Title : Root Uptake Modeling: Present state, and what are the basic obstacles still to overcome?
Prediction ability of nutrients uptake from soils with low availability is limited when it comes to quantify by modeling (Silberbush 2013). It looks like that the models developed so far failed to properly account for the processes at the soil-root interface (Silberbush and Barber 1983). Part of the problem was due to a limited capacity of computers at the time, which led to the use of single-root models of the root system (Cushman 1979). This model and others of this kind accounted for radial flow of water and nutrients through the soil towards a cylindrical root, as a result of demand by the root, by mass-flow and diffusion, and uptake by the root (influx) as a function of nutrient concentration in the soil solution at the soil-root interface, obeying Michaelis-Menten kinetics. When the limitation of computer capacity became relatively less crucial, accounting for as a branched system, resulted in more realistic predictions of uptake of barely-available nutrients like phosphate (P) and micro-elements (Roose and Fowler 2004). It led to the development of models accounting for more realistic root architecture (RA), like SimRoot and OpenSimRoot (Lynch et al. 1997, Postma et al. 2017), or of Dunbabin et al. (2004). Still, when it comes to nutrients, the dynamic processes at the soil-root interface are poorly treated, although some better work was done when it comes to water behavior at the root surfaces (Carminati and Vetterlein 2013).
Recent developments in soil-root biota studies have a potential of overcoming the above obstacle (Ofaim et al., 2017). It seems that bacteria, which actively accumulate at the soil-root interface, play a major role in the root functioning as an absorbing organ. These bacteria were selected due to their mobility, as they compete with other bacteria, to feed on the mucilage and materials actively exudates by the roots at pre-set locations. Moreover, the pattern of such exudation changes along the growing roots so, hypothetically, the root may actively drive the bacterial population location by controlling it by exudations. If this is true, it provides a tool to quantify the influx of phosphate and other barely-soluble nutrients along the growing root.

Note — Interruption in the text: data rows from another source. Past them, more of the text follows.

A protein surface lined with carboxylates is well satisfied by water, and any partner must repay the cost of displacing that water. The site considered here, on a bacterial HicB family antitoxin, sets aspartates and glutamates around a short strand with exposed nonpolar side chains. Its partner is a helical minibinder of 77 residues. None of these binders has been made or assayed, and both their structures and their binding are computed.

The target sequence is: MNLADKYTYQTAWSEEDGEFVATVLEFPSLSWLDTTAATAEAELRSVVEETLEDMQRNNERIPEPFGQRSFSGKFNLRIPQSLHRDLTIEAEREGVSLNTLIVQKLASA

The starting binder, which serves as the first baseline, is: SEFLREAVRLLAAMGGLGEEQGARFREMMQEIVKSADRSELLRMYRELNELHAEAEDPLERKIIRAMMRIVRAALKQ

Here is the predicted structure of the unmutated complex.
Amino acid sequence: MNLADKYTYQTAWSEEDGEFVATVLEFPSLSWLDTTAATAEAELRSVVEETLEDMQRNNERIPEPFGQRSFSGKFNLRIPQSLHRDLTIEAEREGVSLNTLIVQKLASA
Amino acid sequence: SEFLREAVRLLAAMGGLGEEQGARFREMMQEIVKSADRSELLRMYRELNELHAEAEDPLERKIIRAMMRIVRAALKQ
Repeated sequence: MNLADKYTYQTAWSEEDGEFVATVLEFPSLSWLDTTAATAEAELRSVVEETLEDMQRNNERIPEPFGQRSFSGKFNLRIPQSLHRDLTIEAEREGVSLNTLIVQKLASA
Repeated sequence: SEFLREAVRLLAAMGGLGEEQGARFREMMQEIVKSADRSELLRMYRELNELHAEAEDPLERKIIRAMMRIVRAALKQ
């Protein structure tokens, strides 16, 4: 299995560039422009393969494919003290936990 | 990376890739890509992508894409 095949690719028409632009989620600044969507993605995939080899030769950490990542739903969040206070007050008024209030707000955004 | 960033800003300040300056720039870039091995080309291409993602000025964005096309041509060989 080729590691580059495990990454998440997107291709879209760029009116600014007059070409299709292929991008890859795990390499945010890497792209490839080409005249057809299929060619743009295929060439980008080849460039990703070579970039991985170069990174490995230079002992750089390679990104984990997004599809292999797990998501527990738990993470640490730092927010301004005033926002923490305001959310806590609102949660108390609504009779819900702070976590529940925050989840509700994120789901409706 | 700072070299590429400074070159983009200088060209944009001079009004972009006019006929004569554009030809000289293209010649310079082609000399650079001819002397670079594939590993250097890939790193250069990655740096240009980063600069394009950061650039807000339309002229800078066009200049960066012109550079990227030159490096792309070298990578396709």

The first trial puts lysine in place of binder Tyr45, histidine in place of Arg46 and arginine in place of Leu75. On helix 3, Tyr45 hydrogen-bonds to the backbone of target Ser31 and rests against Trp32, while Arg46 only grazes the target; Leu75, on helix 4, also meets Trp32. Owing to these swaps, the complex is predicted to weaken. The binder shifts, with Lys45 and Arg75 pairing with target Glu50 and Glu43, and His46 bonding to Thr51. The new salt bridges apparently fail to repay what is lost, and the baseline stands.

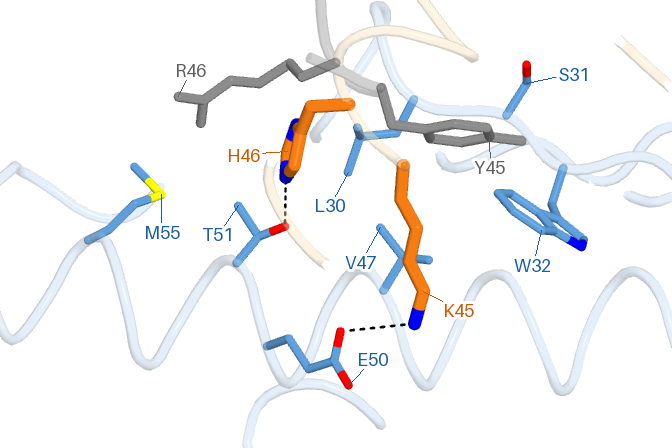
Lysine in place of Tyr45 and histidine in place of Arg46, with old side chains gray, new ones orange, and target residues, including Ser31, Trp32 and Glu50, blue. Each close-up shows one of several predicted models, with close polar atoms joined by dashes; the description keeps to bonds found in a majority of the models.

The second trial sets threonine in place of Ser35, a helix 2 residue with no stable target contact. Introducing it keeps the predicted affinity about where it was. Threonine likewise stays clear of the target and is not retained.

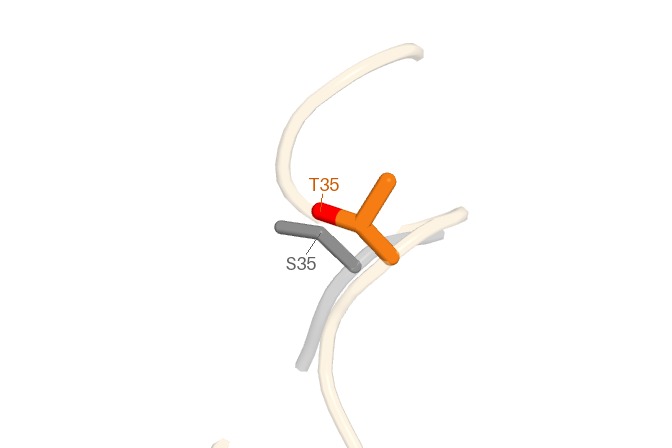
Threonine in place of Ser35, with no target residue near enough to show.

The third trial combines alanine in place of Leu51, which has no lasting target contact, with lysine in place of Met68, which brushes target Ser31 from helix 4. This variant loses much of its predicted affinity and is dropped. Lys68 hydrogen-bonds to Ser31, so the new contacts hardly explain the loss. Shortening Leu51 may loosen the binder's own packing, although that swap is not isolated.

Nutrient influx along roots were already measured for specific purposes (York et al., 2016). Yet, influx of nitrate (in this case) was performed with plants grown in a nutrient solution, not in the soil, and was limited to root sections of 2 cm root length each (in the above-mentioned study). More detailed measurements along roots were not performed in the past, and not with influx of P. Phosphorus-32 was used as a tracer in certain studies involving root uptake, but for limited purposes like uptake by root hairs (Gahunia and Nielsen, 1998). The idea of using the relative abundance of bacteria along a growing root is, therefore, worth testing: If the abundance of the different types of bacteria along a root is controlled by the root, and is plant- and soil-specific, it may be used to quantify the influx along the root. Furthermore, it may give a new evolutionary perspective on plant adaptation to move from aqueous media to grow in soils.